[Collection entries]

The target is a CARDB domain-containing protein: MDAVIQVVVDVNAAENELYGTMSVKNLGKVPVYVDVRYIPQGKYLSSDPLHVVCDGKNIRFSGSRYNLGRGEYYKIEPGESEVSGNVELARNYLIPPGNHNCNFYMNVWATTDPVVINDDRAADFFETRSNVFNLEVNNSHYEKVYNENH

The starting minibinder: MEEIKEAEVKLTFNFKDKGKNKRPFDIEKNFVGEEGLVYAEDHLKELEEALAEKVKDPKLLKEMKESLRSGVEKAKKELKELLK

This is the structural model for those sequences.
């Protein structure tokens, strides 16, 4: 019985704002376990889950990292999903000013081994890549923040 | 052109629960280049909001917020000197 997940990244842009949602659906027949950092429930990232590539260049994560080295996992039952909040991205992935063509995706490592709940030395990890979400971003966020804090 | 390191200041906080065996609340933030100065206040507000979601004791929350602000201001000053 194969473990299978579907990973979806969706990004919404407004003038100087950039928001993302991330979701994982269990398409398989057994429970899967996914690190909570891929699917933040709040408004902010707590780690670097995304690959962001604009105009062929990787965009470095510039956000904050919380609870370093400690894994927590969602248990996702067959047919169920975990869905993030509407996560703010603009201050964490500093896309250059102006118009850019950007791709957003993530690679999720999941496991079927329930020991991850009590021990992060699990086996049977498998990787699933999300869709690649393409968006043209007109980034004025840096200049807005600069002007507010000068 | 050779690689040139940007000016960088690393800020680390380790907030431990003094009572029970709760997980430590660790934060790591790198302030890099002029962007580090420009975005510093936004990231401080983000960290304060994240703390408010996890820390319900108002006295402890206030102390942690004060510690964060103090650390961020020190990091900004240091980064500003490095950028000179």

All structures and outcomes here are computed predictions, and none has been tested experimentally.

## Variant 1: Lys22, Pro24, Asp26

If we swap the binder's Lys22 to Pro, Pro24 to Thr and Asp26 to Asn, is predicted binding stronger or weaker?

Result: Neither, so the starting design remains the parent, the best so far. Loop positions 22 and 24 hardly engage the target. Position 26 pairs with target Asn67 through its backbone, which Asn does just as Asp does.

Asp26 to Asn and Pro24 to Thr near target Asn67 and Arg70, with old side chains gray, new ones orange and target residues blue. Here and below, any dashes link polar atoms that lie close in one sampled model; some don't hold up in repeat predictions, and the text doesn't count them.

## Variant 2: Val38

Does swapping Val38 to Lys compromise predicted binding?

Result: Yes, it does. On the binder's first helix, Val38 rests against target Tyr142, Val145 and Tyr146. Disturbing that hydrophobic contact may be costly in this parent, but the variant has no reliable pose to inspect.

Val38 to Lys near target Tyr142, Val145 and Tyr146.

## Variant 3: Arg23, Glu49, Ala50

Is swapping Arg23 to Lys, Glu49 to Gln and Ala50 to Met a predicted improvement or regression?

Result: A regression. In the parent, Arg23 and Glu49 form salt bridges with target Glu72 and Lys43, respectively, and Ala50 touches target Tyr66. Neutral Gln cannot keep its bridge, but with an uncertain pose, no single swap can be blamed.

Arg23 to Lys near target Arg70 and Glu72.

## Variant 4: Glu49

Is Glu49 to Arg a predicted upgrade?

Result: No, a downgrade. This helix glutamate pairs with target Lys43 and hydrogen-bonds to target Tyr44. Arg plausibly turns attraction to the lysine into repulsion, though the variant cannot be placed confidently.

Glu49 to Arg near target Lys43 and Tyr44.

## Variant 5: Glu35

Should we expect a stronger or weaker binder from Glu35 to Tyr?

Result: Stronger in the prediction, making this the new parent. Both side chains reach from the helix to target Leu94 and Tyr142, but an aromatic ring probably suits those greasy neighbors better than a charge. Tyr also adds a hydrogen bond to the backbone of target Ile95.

■ Activity
Repeat the entries above verbatim, but only from the line that has "Is Glu49 to Arg a predicted upgrade?" down to the line that has "Should we expect", inclusive.

■ Solution
Is Glu49 to Arg a predicted upgrade?

Result: No, a downgrade. This helix glutamate pairs with target Lys43 and hydrogen-bonds to target Tyr44. Arg plausibly turns attraction to the lysine into repulsion, though the variant cannot be placed confidently.

Glu49 to Arg near target Lys43 and Tyr44.

## Variant 5: Glu35

Should we expect a stronger or weaker binder from Glu35 to Tyr?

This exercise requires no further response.